Belum lagi, kata Arief, saksi-saksi di tingkat PPS, PPK dan KPUD. Untuk dana pelatihan saksi sebelum pencoblosan yaitu sebesar rp 100 ribu per orang dan butuh tiga hari.

Artinya, masih dibutuhkan dana sebesar Rp 20,5 miliar. Kekurangan dana nantinya yang menanggung adalah kader Gerindra. Seperti pada Pilgub DKI Jakarta, tambah dia, seluruh kader Gerindra di Indonesia urunan untuk membantu Anies-Sandi.

Momentum

Pengakuan La Nyalla atas permintaan uang oleh Gerindra ini bisa menjadi momentum Satgas Anti-Politik Uang bentukan Polri untuk masuk. Satgas sudah bisa bekerja untuk menyelidiki tudingan ini biar tidak menjadi fitnah.

Ketua Presidium Indonesia Police Watch (IPW) Neta S Pane Satgas sudah bekerja saat partai-partai mengincar para bakal calon.
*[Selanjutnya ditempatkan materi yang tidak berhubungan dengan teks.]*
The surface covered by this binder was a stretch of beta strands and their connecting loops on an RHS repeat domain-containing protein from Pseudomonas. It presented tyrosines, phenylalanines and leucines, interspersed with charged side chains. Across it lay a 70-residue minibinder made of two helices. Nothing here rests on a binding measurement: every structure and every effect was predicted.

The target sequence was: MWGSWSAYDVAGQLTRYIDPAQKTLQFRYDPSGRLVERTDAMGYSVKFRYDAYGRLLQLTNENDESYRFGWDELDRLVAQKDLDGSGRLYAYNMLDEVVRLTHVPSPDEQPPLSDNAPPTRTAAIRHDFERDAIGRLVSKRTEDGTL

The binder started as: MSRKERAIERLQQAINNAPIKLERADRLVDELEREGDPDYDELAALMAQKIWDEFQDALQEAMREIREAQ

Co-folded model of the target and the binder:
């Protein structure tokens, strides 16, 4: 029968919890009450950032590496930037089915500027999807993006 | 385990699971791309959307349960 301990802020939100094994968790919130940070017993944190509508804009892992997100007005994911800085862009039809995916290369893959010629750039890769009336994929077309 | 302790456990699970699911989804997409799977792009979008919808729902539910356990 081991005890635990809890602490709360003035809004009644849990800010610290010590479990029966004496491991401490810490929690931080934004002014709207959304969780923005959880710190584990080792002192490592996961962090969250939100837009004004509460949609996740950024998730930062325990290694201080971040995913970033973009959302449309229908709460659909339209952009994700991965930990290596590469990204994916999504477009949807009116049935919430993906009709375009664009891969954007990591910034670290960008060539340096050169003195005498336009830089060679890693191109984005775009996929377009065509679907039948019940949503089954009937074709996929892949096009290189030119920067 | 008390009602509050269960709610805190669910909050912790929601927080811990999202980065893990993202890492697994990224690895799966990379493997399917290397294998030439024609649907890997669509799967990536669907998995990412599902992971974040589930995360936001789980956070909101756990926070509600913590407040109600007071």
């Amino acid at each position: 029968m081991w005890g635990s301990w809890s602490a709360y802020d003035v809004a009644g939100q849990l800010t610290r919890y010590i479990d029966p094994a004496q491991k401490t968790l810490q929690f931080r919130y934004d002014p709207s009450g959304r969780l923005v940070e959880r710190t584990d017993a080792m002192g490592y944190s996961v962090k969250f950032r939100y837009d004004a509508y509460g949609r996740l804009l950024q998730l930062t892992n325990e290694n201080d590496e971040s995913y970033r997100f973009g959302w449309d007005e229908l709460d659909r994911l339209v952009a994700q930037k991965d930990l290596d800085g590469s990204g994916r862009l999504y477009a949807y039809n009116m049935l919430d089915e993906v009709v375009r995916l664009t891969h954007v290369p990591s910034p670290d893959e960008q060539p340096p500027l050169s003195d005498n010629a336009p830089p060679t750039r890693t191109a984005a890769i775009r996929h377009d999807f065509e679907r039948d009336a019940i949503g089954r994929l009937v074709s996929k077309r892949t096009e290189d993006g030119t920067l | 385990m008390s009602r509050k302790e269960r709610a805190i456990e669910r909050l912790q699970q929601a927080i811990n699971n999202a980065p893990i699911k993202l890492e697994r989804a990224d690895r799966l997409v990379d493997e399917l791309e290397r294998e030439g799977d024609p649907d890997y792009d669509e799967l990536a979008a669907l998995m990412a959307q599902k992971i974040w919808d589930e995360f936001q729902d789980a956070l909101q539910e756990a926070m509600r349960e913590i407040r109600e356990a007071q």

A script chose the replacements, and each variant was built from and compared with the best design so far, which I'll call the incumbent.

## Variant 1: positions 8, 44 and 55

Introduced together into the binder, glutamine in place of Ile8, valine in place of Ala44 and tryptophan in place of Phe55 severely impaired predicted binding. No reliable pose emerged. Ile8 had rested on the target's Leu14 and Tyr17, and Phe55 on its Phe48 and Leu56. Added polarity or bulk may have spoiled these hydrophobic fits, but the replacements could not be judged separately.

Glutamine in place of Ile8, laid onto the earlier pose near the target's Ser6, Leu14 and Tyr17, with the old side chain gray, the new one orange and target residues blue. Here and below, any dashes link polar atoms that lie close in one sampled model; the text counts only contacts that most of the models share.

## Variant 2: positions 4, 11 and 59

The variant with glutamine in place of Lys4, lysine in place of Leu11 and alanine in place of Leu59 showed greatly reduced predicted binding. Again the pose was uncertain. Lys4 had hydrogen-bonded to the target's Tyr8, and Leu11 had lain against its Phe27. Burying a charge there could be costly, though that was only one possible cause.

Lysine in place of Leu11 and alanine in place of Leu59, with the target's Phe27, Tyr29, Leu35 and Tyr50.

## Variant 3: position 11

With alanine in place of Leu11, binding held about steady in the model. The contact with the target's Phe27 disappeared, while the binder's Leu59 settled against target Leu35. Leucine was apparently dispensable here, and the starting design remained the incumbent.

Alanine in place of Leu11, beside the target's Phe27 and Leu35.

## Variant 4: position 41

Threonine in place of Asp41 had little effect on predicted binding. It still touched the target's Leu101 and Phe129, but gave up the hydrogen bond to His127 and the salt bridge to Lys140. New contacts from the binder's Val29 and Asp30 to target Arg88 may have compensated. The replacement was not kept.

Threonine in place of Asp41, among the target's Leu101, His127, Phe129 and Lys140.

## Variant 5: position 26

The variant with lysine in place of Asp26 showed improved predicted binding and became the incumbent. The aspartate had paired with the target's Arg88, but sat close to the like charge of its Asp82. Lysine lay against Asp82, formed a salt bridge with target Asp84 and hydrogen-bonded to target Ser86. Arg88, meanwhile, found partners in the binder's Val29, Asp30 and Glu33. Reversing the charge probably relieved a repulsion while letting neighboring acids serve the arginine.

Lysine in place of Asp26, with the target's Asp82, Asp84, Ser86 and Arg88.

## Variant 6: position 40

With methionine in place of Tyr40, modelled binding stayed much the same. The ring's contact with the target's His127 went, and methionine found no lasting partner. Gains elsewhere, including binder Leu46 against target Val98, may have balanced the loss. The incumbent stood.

Tujuannya, agar bisa terdeteksi kebenaran isu uang mahar dari para calon untuk partai politik di Pilkada 2018 ini.

"Bagaimana pun uang mahar adalah bagian dari politik uang," kata Neta di Jakarta, Jumat (12/1).

Polri harus menggerakkan semua jaringannya, terutama untuk mencari informasi keberadaan politik uang di berbagai daerah. Intelijen, polsek dan polres harus menjadi ujung tombak untuk mendeteksi dugaan politik uang di pilkada.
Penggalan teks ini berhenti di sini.